Would Jack sue for libel in the above example? No, almost never. But he might ask FB to take it down (if he was aware it existed). This is another of Fleischer's worries - that intermediaries like ISPs and hosts would get inextricably and expensively involved in the "right to forget". Here his real agenda becomes fairly apparent - Google's success is entirely based on their right to remember as much as possible about us. We are back here in another version of the cookie and data retention wars, passim.

I am a fan of the Google chocolate factory, as anyone reading this blog will surely have gathered - but it is a mite disingenous to read Fleisher's (beautifully written) post without bearing in mind what seems to be Google's real worry, as cited at the bottom of his list, that search engines will find themselves called on to implement what people often want far more than a right to delete, namely a "right for their data not to be found" - ie, for it to be expunged from Google's web results.

Fleisher says correctly (and commendably under-statedly) that "This will surely generate legal challenges and counter-challenges before this debate is resolved. ". Imagine the reaction of Trip Advisor for example when 1000s of people who run hotels and restaurants try to have the site removed from Google rankings because it has personal data about them that they're not overly fond of..? More sympathetically, many readers of this blog will know decent people who have tried for years to get results removed from Google - unfair and illegitimate reviews, catty remarks from ex partners, professionals whose working life is blighted by abusive remarks by disgruntled ex clients. There should I think be clear remedies for them not dependent on the ad hoc discretion of the sitein question, depending on what mood it's in that day. On the other other hand, I don't want a world where politicians or demagogues can get their dodgy past involvements with fascism or the BNP or whatever quietly deleted or rendered unfindable on Google (this is a turf war which already goes on day in day out on the edits on Wikipedia).

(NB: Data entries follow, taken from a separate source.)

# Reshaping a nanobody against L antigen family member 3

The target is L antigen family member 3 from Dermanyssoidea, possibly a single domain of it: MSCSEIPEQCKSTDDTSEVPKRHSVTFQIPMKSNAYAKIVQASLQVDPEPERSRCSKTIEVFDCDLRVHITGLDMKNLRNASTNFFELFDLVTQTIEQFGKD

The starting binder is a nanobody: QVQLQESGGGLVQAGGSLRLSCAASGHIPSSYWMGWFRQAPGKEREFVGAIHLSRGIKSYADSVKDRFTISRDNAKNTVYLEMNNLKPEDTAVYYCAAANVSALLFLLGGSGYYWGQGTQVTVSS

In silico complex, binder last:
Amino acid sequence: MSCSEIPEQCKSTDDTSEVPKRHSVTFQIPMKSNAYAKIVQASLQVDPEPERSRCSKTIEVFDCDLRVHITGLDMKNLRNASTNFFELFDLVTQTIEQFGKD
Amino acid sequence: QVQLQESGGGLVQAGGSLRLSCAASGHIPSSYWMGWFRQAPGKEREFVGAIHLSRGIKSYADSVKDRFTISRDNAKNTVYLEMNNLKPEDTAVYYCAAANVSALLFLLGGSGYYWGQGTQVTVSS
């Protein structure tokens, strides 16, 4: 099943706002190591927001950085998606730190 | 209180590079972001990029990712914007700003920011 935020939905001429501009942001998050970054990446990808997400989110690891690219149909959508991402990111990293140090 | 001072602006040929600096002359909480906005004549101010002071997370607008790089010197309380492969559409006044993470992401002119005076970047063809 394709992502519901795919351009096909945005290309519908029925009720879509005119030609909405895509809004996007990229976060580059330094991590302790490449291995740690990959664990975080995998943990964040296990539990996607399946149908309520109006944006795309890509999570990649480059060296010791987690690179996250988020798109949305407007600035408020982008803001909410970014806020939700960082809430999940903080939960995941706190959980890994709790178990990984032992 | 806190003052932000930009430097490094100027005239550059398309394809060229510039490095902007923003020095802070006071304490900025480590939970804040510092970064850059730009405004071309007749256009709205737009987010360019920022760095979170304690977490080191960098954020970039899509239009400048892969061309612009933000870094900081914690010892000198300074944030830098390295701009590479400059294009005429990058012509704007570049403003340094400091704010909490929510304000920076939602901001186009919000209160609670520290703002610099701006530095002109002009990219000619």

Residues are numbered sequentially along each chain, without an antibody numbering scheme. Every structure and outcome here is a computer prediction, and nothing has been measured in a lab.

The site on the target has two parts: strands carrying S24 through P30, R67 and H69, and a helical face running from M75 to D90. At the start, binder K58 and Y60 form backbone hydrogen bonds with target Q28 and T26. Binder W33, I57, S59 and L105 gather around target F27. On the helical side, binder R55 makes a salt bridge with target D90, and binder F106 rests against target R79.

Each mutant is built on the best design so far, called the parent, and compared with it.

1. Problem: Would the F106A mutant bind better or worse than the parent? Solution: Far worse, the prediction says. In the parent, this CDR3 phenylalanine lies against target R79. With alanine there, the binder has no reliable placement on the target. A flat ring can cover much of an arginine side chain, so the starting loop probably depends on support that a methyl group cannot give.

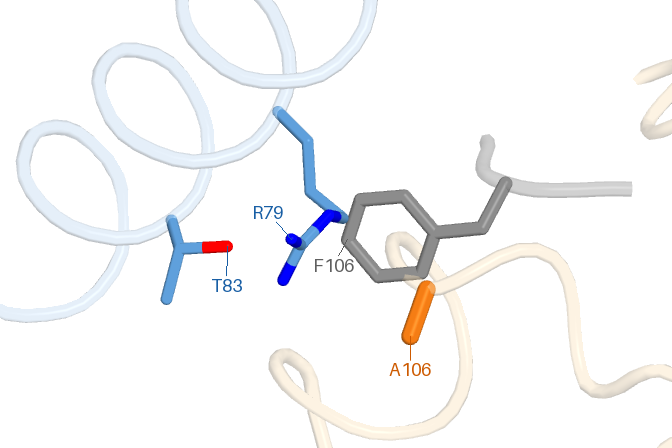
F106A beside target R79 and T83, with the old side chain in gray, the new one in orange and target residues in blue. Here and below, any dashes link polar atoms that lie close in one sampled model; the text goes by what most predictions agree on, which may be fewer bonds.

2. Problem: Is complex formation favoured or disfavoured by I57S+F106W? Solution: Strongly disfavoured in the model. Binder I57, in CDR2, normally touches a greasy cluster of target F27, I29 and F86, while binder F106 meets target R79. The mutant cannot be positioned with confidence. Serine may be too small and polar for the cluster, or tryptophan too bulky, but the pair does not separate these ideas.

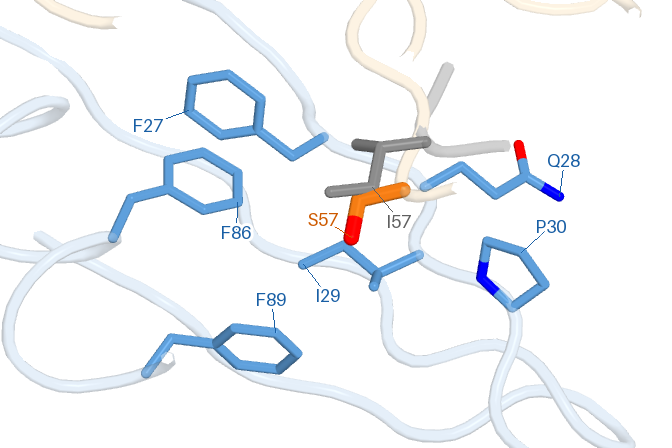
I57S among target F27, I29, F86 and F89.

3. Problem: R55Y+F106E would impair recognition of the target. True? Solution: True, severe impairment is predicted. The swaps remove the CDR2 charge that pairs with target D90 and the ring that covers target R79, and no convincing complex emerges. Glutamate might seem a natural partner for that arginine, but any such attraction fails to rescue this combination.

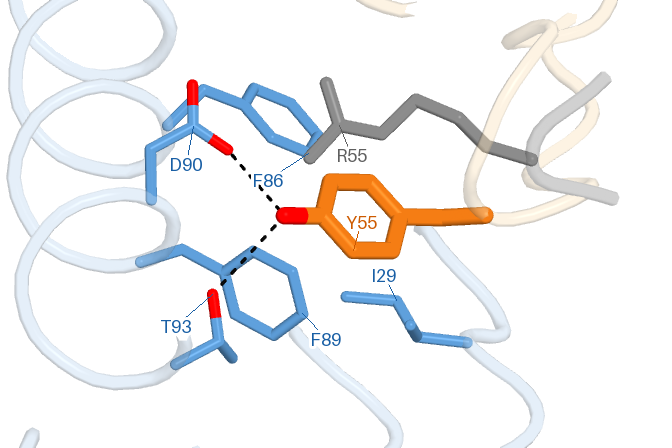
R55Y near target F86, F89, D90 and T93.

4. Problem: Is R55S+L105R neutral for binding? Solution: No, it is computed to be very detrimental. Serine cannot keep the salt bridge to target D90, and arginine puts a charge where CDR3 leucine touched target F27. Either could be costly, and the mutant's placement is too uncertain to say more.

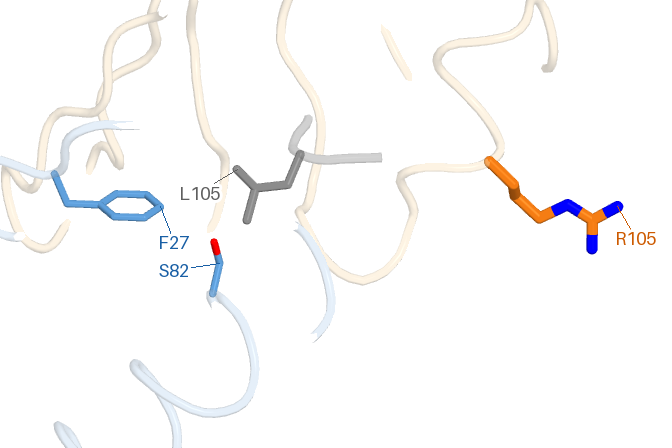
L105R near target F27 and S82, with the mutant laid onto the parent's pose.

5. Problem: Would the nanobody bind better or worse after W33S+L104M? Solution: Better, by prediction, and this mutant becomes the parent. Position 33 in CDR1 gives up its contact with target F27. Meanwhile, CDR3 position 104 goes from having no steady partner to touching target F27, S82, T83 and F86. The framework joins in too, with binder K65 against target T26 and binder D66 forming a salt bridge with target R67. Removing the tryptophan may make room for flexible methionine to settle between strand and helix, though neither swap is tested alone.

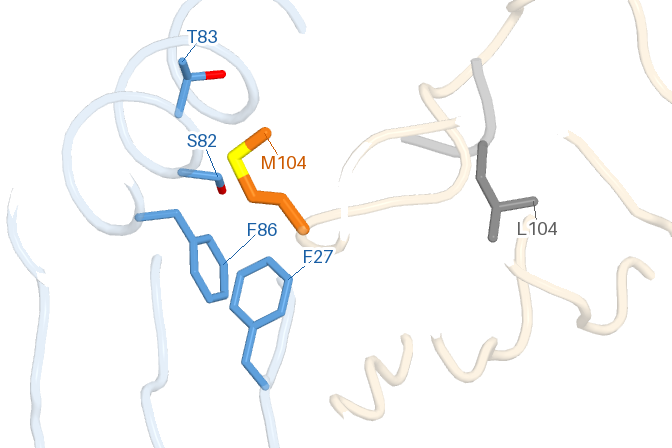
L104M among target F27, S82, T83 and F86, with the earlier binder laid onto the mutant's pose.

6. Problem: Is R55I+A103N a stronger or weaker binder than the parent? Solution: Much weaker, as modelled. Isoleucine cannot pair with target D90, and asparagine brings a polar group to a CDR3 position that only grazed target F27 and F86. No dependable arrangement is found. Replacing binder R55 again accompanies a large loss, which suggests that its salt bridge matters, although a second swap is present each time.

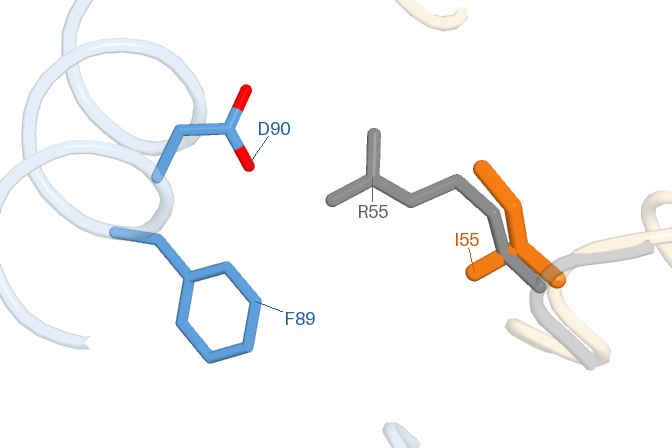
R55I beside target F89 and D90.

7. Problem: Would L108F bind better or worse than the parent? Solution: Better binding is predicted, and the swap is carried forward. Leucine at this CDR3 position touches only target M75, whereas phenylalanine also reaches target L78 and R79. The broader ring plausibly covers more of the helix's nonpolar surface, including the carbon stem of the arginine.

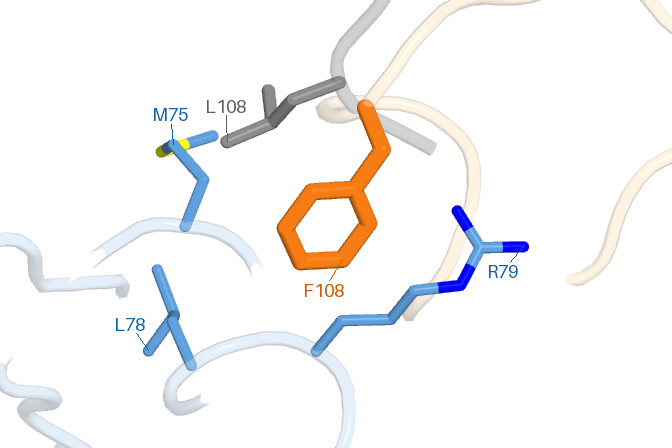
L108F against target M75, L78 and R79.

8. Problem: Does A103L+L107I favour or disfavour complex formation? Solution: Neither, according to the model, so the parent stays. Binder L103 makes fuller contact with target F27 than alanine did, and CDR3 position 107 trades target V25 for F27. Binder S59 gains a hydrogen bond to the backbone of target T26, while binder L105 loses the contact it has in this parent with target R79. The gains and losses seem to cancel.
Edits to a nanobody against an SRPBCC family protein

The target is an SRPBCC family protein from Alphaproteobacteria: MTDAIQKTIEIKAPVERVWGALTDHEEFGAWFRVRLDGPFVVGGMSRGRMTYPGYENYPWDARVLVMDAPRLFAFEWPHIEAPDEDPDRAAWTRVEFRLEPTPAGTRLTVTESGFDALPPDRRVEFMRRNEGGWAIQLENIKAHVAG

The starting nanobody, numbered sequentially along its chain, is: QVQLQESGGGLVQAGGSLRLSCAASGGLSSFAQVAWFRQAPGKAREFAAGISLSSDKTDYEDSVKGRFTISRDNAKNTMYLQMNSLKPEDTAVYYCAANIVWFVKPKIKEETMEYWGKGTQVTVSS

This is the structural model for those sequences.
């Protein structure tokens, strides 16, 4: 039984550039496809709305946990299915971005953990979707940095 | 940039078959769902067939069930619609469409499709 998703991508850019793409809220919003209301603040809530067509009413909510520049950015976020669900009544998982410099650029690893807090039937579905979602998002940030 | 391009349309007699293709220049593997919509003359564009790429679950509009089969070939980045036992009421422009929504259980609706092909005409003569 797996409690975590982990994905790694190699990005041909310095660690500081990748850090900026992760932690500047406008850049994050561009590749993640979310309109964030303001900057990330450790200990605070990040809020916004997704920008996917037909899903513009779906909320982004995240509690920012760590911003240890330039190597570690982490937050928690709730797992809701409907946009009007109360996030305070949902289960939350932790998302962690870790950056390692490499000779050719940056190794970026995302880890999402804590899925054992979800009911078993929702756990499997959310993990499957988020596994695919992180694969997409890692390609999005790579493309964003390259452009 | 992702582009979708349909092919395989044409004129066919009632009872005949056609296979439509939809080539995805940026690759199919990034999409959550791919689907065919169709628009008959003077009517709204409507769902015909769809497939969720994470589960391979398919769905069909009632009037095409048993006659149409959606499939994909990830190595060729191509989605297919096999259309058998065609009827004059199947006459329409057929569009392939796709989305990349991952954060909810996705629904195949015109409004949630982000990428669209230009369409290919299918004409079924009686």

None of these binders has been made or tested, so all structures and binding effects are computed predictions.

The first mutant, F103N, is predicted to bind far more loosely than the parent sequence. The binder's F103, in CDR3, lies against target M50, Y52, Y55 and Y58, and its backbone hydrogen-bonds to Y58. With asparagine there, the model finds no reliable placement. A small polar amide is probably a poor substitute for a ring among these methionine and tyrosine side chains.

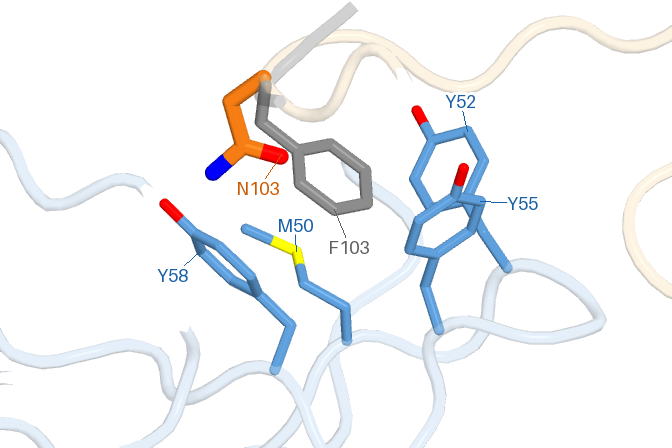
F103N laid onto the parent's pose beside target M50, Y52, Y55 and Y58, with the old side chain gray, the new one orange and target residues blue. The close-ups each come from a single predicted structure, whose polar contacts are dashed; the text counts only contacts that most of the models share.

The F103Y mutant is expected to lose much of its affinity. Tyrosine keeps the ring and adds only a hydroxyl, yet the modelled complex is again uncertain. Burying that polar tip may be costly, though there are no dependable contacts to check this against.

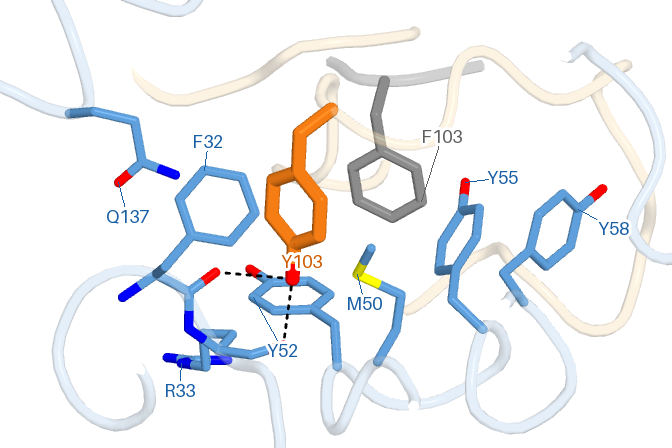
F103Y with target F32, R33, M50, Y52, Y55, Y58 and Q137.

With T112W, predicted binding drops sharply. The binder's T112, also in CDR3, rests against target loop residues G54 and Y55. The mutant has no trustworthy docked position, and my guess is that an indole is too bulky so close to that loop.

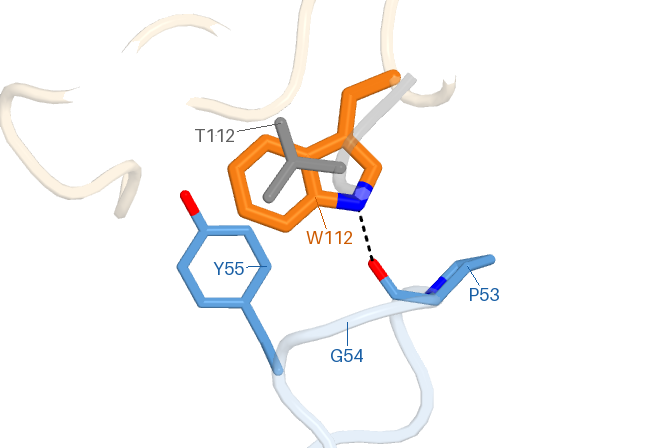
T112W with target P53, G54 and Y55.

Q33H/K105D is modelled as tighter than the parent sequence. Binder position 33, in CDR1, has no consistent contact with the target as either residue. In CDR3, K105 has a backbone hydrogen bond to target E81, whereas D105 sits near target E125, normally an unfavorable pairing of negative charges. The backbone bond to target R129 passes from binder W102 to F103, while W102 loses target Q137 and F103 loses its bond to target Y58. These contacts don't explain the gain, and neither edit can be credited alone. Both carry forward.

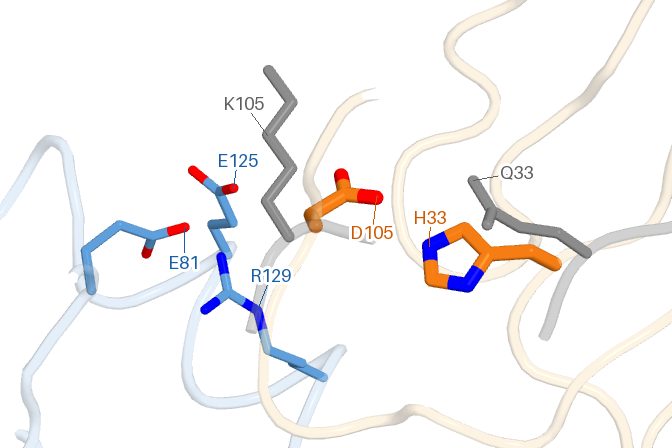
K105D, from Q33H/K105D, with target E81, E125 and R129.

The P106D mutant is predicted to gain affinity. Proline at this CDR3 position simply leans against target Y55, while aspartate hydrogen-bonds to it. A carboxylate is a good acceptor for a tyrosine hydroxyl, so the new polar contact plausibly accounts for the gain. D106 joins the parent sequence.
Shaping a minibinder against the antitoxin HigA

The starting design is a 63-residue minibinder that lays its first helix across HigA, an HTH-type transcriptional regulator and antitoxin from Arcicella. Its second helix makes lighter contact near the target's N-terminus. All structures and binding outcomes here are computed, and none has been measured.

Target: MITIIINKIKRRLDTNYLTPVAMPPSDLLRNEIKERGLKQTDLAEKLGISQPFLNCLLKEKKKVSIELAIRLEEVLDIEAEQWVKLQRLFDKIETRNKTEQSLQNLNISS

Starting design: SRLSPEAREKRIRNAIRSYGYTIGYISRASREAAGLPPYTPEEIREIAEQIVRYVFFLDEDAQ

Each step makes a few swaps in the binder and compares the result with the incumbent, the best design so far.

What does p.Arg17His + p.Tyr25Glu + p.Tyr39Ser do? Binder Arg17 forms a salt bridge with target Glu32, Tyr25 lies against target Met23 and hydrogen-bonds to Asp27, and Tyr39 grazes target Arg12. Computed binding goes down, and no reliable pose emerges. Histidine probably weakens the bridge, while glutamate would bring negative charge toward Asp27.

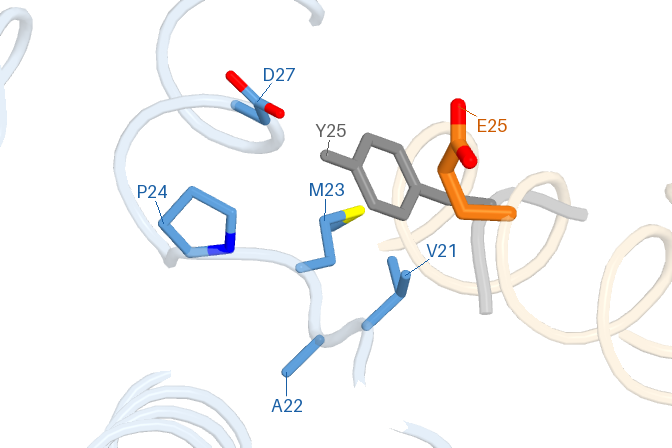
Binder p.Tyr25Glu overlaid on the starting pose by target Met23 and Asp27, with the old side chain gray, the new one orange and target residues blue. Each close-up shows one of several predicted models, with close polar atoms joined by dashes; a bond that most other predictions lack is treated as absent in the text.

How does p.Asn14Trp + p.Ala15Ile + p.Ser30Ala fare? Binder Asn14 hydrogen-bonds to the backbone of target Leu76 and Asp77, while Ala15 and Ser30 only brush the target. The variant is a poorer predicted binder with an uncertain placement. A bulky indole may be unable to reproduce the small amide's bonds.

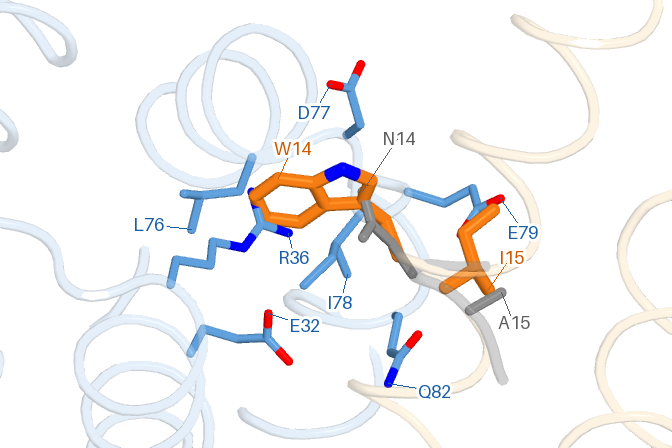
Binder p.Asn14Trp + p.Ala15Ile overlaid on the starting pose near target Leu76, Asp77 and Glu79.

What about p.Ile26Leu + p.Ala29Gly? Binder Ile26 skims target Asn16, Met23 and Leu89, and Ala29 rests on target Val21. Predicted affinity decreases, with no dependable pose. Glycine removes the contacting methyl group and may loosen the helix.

A big problem (as with all DP issues) is the cross border, applicable law or jurisdiction aspects. Fleisher's column cites a rather sensationalist example - when a German court ordered references to a murder by a German citizen removed from a US based Wikipedia page because those convictions under German law were "spent". In fact rules about rehabilitation of offenders and spent convictions are common - certainly the UK has similar - and all that is unusual about this case is the attempt of the German courts to extend jurisdiction to publications hosted abroad. Indeed as some US states have "rights of publicity" protecting celebrity image and some don;t, one imagines they must already have evolved a degree of expertise in the international private law of privacy/publicity rights. (What if Elvis's image on tee shirts is protected in Tennessee but not in Virginia? can the Tennessee estate sue the Virginia t shirt factory that uses his image without paying?)

But certainly an EU right to forget will almost invariably engage us in the same kind of angst and threats of "data wars" over extraterritoriality that the Eighth DP Principle on export of personal data already has - not something to look forward to. It is noticeable that Reding fires off an early salvo on this when her spokesperson says , not for the first time, that companies "can't think they're exempt just because they have their servers in California or do their data processing in Bangalore. If they're targeting EU citizens, they will have to comply with the rules."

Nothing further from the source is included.